MEV for “Based Rollup”

TLDR

  • We describe the L2 MEV mechanism for a Based Rollup. MEV naturally partially flows to Ethereum, strengthening L1 economic security and allowing searchers to extract cross-domain MEV.

Special thanks to Justin Drake, Mike Neuder, and Toni Wahrstätter for great chat, valuable insights and review, and to Matthew Finestone and Brecht Devos for review, feedback, and discussions.

Introduction

A Based Rollup “outsources” sequencing to L1, inheriting the liveness guarantees of L1, the decentralization of the L1, and naturally reusing L1 searcher-builder-proposer infrastructure.

Disclaimer: this approach was first described in Vitalik’s article as a “Total Anarchy” rollup in early 2021, and in March 2023 Justin Drake wrote how this could work in practice with “Based Rollups”.
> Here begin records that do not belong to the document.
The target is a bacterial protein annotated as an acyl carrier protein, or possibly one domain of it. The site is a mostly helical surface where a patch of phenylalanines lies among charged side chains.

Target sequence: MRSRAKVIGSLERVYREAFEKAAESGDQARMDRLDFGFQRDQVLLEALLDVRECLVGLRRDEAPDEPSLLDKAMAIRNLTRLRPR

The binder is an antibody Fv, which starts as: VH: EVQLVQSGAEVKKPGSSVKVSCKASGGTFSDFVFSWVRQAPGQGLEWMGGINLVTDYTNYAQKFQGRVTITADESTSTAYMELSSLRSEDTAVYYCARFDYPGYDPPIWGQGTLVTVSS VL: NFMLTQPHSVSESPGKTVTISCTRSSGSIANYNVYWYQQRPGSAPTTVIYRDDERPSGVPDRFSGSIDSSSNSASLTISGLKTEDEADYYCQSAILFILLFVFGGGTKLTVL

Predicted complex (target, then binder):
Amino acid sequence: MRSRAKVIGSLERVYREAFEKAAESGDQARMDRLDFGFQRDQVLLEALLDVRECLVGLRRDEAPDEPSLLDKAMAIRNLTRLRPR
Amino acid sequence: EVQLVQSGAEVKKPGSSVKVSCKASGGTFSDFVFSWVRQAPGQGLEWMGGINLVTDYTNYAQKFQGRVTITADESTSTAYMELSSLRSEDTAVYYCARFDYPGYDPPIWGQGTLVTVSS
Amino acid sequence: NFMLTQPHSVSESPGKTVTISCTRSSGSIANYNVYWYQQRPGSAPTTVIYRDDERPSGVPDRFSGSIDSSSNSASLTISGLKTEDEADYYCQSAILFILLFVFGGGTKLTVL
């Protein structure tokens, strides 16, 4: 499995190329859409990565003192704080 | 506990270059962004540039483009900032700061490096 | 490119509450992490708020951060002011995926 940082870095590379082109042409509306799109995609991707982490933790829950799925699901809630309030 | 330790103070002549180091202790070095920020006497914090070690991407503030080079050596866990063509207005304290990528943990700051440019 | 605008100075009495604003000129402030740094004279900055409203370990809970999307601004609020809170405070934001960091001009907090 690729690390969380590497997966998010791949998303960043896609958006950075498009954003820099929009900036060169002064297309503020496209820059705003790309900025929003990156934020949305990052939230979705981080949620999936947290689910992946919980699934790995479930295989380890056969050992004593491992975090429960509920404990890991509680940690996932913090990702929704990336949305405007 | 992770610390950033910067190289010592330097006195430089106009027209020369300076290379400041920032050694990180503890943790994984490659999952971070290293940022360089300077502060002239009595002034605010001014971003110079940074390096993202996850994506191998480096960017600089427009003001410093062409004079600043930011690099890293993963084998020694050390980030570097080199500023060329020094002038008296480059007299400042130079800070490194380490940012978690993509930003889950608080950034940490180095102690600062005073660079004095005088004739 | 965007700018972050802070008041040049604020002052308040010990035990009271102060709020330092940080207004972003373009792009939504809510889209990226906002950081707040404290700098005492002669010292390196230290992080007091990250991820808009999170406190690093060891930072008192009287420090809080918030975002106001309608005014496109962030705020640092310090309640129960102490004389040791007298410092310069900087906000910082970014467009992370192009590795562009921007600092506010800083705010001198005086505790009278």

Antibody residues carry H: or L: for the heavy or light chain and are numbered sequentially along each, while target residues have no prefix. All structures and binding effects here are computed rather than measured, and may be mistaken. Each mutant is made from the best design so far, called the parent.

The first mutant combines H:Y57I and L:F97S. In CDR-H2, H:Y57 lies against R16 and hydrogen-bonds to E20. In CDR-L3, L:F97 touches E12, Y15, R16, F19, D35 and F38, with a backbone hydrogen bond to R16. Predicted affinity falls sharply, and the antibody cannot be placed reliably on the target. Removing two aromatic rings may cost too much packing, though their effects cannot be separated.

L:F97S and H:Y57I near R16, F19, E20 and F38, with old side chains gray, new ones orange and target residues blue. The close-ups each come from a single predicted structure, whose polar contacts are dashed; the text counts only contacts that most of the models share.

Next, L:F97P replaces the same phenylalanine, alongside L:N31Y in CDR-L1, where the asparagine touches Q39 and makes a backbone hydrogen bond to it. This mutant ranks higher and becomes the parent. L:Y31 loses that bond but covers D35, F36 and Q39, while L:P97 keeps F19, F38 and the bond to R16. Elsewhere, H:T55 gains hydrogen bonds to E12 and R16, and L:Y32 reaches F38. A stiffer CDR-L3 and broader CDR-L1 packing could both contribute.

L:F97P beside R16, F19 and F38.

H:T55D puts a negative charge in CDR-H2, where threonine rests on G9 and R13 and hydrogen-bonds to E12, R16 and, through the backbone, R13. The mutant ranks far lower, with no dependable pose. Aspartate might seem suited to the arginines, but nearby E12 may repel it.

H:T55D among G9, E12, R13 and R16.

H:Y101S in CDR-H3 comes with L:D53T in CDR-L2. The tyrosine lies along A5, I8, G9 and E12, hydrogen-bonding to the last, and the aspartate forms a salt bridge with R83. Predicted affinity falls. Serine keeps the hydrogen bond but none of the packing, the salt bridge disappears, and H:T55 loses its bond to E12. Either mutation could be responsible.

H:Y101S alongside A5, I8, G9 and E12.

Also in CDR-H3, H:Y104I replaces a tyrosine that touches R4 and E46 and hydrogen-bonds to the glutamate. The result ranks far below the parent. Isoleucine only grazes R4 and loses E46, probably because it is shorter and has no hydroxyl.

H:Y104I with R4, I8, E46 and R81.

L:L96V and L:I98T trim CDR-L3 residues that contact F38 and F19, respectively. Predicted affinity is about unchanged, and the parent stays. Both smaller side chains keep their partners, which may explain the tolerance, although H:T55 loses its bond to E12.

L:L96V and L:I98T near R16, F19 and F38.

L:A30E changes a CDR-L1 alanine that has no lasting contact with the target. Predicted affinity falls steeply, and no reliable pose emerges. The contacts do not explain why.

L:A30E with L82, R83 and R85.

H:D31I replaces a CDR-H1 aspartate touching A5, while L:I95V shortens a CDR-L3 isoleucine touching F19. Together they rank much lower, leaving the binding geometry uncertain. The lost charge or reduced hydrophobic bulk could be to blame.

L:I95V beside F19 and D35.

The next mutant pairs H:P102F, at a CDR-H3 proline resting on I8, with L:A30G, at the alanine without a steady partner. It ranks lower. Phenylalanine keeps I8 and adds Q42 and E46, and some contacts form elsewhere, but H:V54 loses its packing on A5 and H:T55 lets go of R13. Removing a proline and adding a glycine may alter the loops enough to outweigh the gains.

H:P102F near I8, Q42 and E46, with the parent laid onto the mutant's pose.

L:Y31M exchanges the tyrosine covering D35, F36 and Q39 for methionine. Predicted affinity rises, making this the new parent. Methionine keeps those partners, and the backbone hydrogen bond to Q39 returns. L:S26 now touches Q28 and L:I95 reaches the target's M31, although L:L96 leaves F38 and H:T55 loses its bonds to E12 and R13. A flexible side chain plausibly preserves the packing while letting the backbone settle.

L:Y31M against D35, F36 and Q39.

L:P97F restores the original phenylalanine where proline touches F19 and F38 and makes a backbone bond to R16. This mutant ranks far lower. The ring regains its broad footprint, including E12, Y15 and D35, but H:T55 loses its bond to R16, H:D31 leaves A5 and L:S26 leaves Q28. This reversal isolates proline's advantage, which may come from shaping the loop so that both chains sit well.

Brief protocol design overview

  • Taiko is an Ethereum-equivalent (Type 1) ZK-EVM. That is, it makes no changes to the Ethereum spec;
  • Both builders and provers are permissionless: anyone can start and stop running a proposing and proving node whenever they wish;
  • Builder determines the transaction order in the L2 block and submits a transaction directly to Ethereum. The order of blocks on Ethereum (L1) is determined by the Ethereum node building that block;
  • A block is finalized after it was successfully proposed. The prover has no impact on how the block is executed and what the post-block state is;

Check the Github repository and this article for a more detailed protocol design description.

L2 MEV flow mechanism

  • L2 searchers collect L2 transactions into bundles and send them to L2 block builders;
  • L2 block builders take these bundles and build a block. L2 block builders can run the mev-boost that L1 builders use;
  • L2 block builder can also be an L1 searcher and include L2 blocks into L1 bundles on its own;
  • L1 builders will include L2 blocks into their L1 blocks as long as there is at least a tiny of piece of MEV in this block (and the gas limit is not reached). And as long as there are any DEXs deployed on L2, there always will be some MEV additionally to transaction fees;
  • Blocks from L2 go to L1 through Private Order Flow. Otherwise, MEV might be stolen;
  • If a searcher monitors the Ethereum mempool, the Based Rollup mempool, and the state of both chains, it can build bundles with cross-chain Based Rollup <> Ethereum MEV. Cross-chain MEV can also be extracted between Based Rollups (e.g. between two Taiko L2s).

What if multiple L3s, L4s, etc.

The same structure works for L3, L4, etc. Based Rollup can be seamlessly deployed on a Based Rollup multiple times (scaling both vertically and horizontally).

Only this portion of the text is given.